Fahmi Idris pun seperti kehilangan akal. Akhirnya dia "minta lagi minta lagi" ke pemerintah. Itulah yang membuat Jokowi marah. Padahal dulu Jokowi setuju gaji Dirut BPJS sebesar 300 juta rupiah, jauh lebih tinggi dari gajinya sendiri yang hanya 62 juta rupiah.

Gaji tinggi itu supaya Dirut BPJS berpikir layaknya seorang CEO, bisa menyelesaikan masalah yang terjadi di unitnya.

Permasalahan BPJS ini terjadi dari tahun ke tahun tanpa ada perubahan. Dan Fahmi yang bergaji tinggi itupun hanya punya satu solusi saja, "Naikkan iuran". Kalau solusinya cuma naikkan doang, untuk apa digaji 300 juta? Kalau gitu anak gua juga bisa. Begitu mungkin gerutu Jokowi.

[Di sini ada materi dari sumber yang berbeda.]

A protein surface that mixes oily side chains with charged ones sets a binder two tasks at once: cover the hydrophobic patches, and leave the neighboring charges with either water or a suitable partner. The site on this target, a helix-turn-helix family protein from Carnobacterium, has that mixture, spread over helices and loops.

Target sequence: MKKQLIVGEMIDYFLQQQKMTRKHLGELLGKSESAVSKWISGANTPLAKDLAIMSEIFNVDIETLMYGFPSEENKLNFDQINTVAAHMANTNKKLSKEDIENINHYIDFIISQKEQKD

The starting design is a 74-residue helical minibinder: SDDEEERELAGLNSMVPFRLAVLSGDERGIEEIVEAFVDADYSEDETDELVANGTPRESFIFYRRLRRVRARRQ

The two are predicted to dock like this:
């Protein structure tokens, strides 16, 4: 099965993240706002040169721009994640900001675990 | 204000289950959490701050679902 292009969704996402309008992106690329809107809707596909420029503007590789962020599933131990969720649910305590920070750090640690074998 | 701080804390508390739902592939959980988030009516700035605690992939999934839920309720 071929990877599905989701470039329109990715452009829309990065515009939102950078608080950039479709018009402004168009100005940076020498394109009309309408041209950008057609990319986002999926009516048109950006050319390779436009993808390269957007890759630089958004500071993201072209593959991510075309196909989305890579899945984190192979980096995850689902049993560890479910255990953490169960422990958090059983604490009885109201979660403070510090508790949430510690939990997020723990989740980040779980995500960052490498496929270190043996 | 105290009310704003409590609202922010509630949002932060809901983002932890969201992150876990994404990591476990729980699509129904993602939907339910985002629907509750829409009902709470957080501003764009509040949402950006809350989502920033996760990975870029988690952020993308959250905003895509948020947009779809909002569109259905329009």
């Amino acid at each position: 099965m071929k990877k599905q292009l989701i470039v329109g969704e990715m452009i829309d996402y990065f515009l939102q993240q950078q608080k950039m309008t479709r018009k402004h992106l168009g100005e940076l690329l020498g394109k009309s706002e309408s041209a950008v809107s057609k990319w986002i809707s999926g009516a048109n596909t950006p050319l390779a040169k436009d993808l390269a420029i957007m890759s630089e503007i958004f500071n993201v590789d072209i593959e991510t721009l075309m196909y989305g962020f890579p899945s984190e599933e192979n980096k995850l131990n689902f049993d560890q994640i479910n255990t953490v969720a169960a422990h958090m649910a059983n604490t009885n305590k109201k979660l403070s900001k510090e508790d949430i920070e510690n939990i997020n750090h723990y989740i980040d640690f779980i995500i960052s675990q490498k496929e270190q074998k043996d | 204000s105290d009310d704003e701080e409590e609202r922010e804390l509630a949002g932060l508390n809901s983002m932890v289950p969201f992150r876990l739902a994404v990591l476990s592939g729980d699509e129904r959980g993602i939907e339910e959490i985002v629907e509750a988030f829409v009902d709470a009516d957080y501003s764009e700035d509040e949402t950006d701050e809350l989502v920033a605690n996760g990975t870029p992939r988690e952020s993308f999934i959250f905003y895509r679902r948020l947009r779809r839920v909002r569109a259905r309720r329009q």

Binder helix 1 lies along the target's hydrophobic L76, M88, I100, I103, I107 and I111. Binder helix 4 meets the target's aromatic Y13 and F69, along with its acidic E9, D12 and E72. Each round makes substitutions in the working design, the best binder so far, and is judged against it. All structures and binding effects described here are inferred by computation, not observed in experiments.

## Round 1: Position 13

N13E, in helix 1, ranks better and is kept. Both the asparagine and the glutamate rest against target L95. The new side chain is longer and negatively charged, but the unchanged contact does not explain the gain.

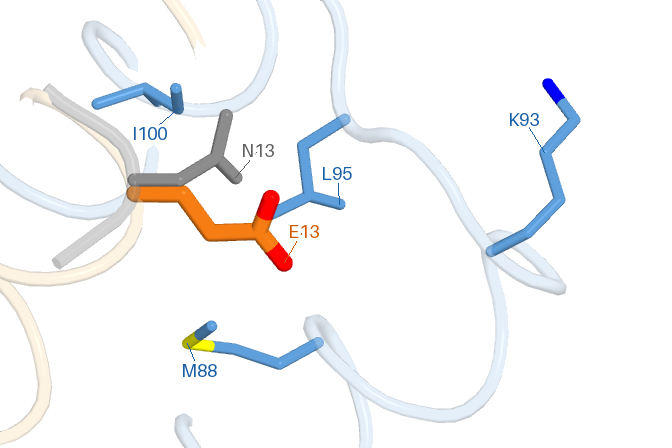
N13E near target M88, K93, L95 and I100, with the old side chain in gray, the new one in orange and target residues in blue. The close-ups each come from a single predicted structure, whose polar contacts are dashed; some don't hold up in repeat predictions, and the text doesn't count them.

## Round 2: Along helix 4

Memang ada salah satu solusi untuk menutupi defisit yaitu dengan mengambil separuh dari pajak cukai rokok. Pendapatan negara selama ini dari rokok sebesar 145 triliun rupiah dan pajaknya sebesar 10 persen. Tapi itu belum cukup untuk menutupi defisit yang ada.

Kenapa tidak iuran BPJS sekalian saja ditanggung perokok, jadi bukan hanya diambil dari pajaknya? Semisal dari setiap pembelian sebungkus rokok seharga 15 ribu rupiah, ada tambahan 10-15 persen dengan catatan di depan bungkusnya, "Untuk pembayaran BPJS".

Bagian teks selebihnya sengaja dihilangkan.